Segment Start: AVAILABLE DATA

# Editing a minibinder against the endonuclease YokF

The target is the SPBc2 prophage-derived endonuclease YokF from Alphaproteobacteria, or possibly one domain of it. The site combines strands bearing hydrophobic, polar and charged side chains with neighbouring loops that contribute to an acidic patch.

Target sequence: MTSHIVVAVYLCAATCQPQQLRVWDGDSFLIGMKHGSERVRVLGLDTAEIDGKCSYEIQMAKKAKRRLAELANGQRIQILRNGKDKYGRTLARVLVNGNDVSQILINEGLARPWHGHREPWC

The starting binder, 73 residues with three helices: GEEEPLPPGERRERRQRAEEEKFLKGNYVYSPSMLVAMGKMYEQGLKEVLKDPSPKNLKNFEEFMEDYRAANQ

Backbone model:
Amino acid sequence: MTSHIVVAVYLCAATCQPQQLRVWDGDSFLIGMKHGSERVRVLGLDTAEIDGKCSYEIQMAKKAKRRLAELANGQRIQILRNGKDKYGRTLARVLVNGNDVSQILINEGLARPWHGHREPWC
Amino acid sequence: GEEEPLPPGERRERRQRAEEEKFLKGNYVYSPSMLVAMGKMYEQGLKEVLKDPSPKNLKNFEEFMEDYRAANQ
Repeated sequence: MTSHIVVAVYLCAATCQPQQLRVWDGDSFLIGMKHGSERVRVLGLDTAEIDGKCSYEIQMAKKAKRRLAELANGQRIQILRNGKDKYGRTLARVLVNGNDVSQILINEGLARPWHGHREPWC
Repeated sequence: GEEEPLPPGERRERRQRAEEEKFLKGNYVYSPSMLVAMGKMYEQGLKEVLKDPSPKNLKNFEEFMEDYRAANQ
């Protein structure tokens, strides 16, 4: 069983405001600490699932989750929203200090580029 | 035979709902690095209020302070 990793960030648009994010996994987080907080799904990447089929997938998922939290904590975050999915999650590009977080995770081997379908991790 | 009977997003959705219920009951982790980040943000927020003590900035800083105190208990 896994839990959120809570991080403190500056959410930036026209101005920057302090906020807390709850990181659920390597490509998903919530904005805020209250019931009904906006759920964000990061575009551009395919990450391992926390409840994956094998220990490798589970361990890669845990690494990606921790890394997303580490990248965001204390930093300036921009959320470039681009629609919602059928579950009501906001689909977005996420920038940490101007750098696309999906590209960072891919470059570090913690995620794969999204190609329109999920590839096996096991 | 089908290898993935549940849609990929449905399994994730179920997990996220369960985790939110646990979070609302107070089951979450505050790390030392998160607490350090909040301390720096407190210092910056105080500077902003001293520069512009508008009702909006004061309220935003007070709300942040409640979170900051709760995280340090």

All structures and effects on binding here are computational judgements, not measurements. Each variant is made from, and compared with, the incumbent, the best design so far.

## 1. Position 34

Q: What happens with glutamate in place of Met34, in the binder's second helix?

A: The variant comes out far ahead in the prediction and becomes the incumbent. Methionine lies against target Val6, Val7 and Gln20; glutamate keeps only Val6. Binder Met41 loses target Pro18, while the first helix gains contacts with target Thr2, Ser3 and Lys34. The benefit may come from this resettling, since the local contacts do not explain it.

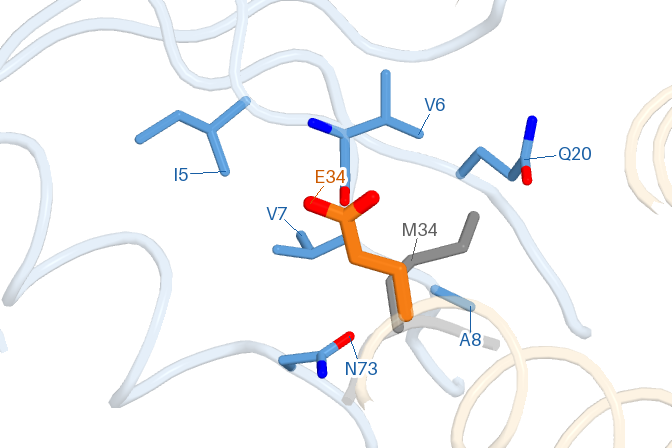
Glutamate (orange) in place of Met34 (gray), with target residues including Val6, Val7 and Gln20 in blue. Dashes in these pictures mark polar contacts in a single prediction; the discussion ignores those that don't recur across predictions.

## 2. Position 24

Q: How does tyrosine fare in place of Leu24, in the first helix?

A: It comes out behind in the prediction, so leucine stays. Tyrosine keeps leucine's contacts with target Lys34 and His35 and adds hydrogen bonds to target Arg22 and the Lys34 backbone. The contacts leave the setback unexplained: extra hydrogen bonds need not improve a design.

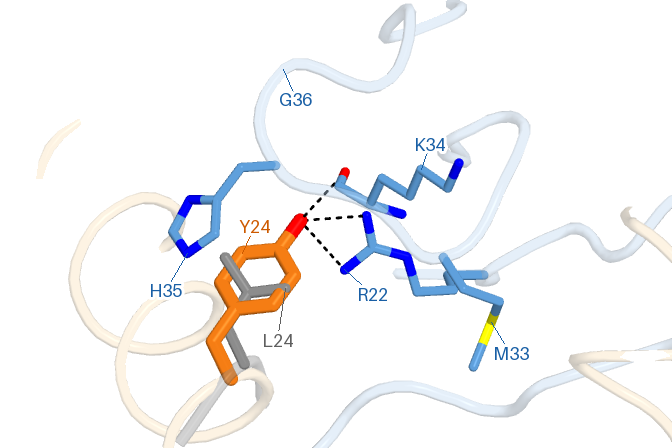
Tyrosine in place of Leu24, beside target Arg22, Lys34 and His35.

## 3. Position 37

Segment End: AVAILABLE DATA
Segment Start: AVAILABLE DATA

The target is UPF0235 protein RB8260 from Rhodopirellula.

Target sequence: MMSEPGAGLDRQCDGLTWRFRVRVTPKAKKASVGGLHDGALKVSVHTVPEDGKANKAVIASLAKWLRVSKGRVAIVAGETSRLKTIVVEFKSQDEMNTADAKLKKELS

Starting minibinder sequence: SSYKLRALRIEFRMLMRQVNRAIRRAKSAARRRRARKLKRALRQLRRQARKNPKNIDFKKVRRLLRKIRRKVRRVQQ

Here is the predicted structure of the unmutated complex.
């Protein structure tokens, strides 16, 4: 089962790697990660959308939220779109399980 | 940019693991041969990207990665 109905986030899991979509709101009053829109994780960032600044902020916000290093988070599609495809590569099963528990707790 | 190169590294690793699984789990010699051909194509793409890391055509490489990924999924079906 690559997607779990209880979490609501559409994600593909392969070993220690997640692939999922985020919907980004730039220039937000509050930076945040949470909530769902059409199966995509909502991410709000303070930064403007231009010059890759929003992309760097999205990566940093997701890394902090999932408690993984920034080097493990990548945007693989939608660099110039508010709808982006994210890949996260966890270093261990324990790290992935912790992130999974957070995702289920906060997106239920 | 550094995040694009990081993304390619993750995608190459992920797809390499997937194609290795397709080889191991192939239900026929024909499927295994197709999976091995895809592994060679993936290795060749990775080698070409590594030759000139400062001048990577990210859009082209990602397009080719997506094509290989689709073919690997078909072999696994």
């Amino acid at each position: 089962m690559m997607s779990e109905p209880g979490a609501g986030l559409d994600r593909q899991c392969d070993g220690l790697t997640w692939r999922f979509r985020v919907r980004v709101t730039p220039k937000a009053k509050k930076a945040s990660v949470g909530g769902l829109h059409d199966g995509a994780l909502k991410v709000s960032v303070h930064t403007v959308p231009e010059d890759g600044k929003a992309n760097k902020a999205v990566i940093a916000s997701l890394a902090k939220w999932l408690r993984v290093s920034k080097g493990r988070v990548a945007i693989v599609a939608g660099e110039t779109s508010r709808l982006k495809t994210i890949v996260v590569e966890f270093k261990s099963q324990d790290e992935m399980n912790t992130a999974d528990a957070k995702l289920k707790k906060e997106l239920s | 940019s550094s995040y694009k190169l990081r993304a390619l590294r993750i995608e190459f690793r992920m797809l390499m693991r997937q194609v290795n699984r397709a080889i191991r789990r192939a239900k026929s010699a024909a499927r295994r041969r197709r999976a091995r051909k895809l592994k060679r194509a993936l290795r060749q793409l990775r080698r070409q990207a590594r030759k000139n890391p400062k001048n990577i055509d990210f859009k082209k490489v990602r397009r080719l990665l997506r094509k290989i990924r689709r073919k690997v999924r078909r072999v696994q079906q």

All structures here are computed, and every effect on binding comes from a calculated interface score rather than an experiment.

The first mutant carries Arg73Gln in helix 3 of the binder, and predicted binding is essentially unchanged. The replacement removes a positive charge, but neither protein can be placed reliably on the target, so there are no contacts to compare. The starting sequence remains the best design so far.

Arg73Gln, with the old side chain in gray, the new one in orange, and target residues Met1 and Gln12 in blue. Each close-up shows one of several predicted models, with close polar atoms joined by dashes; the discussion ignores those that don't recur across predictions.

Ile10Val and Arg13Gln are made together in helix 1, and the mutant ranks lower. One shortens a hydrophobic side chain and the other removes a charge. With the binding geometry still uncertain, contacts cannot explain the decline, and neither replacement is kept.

Segment End: AVAILABLE DATA

[YOUR ASSIGNMENT]
Return, word for word, the lines of the data above from the line with "Arg73Gln, with the" through the line with "Ile10Val and Arg13Gln", inclusive.

[WORKED SOLUTION]
Arg73Gln, with the old side chain in gray, the new one in orange, and target residues Met1 and Gln12 in blue. Each close-up shows one of several predicted models, with close polar atoms joined by dashes; the discussion ignores those that don't recur across predictions.

Ile10Val and Arg13Gln are made together in helix 1, and the mutant ranks lower. One shortens a hydrophobic side chain and the other removes a charge. With the binding geometry still uncertain, contacts cannot explain the decline, and neither replacement is kept.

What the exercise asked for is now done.